The Automation of Management Instead of the Automation of Labor?
It is important to acknowledge that the tendency described here as digital Taylorism is not the only or the dominant form of digital labor in the present. Digital technology, especially in its most advanced forms, creates a set of very different labor situations, in which a new digital Taylorism exists alongside other— markedly distinct— labor regimes. The focus on such sites of labor, however, opens a particular perspective on the transformation of labor and capitalism in the digital age as well as fostering a critical view on the questions of AI and automation. Such a view is less about questioning the deep impact of such technologies on the contemporary economy, but rather sharpening our understanding of these impacts. Rather than simply automating human labor away, these technologies are implicated in its global restructuring and re-composition.
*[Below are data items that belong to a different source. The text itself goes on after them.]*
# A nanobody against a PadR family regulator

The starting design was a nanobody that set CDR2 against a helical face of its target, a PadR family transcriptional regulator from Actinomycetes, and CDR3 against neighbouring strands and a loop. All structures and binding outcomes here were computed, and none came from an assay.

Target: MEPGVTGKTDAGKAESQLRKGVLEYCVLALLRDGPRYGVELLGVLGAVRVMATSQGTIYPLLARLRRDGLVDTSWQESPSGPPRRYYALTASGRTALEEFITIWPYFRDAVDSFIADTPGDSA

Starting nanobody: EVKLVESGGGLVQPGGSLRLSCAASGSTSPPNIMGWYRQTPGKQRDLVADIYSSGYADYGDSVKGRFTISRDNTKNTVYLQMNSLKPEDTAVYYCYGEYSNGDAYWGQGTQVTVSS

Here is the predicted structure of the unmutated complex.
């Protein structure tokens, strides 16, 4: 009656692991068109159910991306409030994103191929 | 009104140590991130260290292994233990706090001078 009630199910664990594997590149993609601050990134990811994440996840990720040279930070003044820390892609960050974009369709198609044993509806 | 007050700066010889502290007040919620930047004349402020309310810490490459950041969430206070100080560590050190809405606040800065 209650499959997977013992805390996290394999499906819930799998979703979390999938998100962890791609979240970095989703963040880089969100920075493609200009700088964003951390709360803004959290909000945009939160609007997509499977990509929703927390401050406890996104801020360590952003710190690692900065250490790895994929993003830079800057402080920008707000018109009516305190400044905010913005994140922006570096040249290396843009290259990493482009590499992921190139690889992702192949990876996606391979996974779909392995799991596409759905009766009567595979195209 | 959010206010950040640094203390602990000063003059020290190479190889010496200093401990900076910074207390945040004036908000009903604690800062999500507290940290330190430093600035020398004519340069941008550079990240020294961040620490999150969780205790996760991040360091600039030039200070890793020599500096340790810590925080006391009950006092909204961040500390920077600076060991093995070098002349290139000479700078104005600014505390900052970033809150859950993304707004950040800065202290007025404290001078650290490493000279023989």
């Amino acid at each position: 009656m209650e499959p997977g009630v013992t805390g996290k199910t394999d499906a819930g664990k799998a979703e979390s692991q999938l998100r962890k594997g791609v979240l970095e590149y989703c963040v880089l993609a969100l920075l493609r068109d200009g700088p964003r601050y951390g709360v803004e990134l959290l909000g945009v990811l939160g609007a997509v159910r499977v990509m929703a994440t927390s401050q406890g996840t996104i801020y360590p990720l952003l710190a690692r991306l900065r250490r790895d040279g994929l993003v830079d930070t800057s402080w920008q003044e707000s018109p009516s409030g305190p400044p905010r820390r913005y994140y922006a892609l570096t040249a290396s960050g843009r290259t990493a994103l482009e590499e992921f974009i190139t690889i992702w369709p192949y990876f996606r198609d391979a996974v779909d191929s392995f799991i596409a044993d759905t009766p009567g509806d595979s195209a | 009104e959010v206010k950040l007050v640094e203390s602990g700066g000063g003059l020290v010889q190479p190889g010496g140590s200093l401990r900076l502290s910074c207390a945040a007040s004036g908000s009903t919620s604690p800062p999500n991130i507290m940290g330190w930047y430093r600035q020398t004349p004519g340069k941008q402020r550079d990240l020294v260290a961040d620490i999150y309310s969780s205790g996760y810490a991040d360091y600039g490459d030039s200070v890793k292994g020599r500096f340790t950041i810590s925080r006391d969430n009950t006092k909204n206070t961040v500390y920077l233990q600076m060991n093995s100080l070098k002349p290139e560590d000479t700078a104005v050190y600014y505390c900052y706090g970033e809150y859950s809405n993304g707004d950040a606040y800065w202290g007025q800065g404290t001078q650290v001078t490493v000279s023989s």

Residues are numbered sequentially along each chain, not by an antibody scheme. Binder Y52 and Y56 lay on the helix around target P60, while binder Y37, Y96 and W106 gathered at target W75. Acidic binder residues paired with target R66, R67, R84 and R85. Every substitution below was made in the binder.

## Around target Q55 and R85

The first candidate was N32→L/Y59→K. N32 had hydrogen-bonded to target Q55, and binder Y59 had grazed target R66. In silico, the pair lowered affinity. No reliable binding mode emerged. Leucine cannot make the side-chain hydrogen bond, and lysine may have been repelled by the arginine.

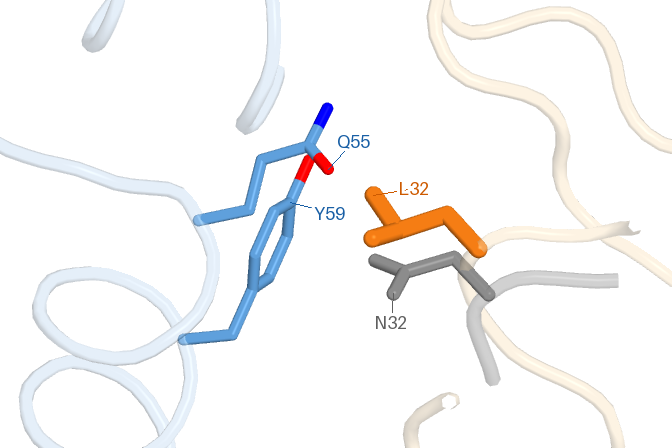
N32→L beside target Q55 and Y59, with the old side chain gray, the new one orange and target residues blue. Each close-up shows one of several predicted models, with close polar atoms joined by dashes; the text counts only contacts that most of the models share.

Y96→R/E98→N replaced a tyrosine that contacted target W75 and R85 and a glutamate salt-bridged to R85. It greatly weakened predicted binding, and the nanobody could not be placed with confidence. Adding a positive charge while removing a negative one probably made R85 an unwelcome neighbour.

Digital technology, especially in its most advanced forms, creates a set of very different labor situations, in which a new digital Taylorism exists alongside other— markedly distinct— labor regimes.
Hereby, what is automated is in many cases management instead of labor, and with this we see new forms of automated organization and control. In the context of the current crises, investment into software for algorithmic management often serves as a cheaper alternative to automation technologies. Here we can see again that automation in the context of globalized capitalism is much less the linear process that many predictions suggest. Rather, it is a turbulent, uneven, and crisis-ridden process where sometimes labor is automated at one point only to reappear at another, often recomposed in geographic and social terms and hidden behind new infrastructures of code and concrete.